At a virtual town hall during Rare Disease Week, FDA leaders and patient advocates outlined regulatory changes aimed at speeding development and access to therapies for small patient populations. Speaker 1 said the agency plans a "plausible mechanism pathway" for ultra‑rare and bespoke conditions to allow regulatory decisions when traditional clinical data are limited.
"We wanna see more baby KJ's," Speaker 1 said, using a cited pediatric case as an example of the patients such reforms aim to help. Speaker 1 also said the agency is pursuing manufacturing and chemistry‑manufacturing‑controls (CMC) flexibility, including moving away from rigid multi‑batch routine requirements and allowing Bayesian statistical approaches to identify dosing in small or pediatric populations.

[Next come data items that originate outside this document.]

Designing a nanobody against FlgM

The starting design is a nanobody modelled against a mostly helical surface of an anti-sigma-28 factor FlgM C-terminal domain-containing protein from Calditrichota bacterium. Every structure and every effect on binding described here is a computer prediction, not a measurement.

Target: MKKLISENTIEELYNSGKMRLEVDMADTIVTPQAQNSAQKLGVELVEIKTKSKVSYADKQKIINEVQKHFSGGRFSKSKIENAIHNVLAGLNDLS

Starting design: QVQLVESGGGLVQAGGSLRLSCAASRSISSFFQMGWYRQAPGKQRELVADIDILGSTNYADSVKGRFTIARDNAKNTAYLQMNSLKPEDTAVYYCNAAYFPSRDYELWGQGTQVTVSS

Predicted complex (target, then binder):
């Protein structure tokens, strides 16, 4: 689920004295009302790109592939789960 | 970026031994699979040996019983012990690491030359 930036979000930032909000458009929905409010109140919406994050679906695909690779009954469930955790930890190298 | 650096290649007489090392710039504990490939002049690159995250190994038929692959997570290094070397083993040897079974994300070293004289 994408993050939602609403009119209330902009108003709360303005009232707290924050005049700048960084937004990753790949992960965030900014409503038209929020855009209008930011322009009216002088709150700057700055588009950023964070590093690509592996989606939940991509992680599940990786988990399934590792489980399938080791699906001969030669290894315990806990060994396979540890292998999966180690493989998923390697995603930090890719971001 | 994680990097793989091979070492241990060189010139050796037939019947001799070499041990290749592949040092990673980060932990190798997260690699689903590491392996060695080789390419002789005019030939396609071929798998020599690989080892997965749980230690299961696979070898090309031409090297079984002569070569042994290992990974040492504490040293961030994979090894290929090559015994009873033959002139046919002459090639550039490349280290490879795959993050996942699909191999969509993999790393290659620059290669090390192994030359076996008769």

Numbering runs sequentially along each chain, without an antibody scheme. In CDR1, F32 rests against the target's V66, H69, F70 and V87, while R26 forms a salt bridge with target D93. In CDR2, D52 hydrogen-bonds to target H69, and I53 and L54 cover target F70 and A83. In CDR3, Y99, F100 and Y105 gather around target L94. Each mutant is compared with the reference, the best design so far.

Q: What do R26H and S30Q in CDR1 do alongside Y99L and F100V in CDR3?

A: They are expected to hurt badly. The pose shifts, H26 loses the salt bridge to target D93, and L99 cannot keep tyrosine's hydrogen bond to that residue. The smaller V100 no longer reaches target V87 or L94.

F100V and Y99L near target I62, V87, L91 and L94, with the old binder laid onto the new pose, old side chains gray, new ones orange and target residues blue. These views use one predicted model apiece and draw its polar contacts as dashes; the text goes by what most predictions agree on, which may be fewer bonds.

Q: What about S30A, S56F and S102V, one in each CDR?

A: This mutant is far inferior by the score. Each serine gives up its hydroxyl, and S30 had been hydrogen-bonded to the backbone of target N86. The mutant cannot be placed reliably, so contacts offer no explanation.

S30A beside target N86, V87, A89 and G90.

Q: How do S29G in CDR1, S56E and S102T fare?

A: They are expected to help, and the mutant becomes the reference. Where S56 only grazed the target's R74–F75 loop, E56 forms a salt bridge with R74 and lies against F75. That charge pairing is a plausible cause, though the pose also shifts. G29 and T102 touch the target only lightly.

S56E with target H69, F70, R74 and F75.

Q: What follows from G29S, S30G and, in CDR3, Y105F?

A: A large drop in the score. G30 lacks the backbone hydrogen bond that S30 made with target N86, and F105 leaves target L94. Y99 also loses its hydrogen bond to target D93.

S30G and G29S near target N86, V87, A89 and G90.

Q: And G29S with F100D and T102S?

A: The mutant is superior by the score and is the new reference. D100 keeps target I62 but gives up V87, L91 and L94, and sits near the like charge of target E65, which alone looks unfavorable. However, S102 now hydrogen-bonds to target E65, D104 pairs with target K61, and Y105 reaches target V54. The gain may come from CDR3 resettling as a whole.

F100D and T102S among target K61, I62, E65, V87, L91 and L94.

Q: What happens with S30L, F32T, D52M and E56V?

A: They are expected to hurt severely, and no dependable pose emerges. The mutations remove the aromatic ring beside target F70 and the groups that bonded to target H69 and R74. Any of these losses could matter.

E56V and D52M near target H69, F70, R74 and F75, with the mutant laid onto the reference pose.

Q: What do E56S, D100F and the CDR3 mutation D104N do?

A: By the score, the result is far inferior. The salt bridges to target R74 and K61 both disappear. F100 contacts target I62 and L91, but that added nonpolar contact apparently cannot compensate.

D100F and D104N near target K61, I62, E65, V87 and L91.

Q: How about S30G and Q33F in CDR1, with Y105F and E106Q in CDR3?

Participants discussed the tension between speed and safety. Speaker 1 framed it as a balance: regulators "don't want to see people harmed by drugs that have data showing that they don't work," but also want to accelerate access for patients with few options. To increase transparency, Speaker 1 said the FDA now makes its letters to companies public so the public can see why decisions were made.
Compassionate use and expanded access drew sustained attention. When asked about those policies, Speaker 1 said, "I believe in all of it. And so I've signed 100% of compassionate use authorizations that have come before the FDA." Speaker 1 acknowledged that companies sometimes resist providing investigational therapies on expanded access because of concerns about trial outcomes and urged common‑sense solutions to reduce barriers.
The town hall also highlighted that regulatory incentives already exist for rare‑disease development, including user‑fee waivers and transferable incentives. Speaker 1 described a transferable voucher program that they characterized as a large commercial incentive for developers.
The session closed with a reiteration of two agency priorities: more cures and meaningful treatments, and healthier food for children. Speaker 1 said those goals will continue to guide FDA efforts to both protect public health and speed access where appropriate.
Next steps indicated by participants included more outreach to patient communities, continued transparency about review decisions and further regulatory guidance on applying flexible statistical and manufacturing approaches for ultra‑rare therapies.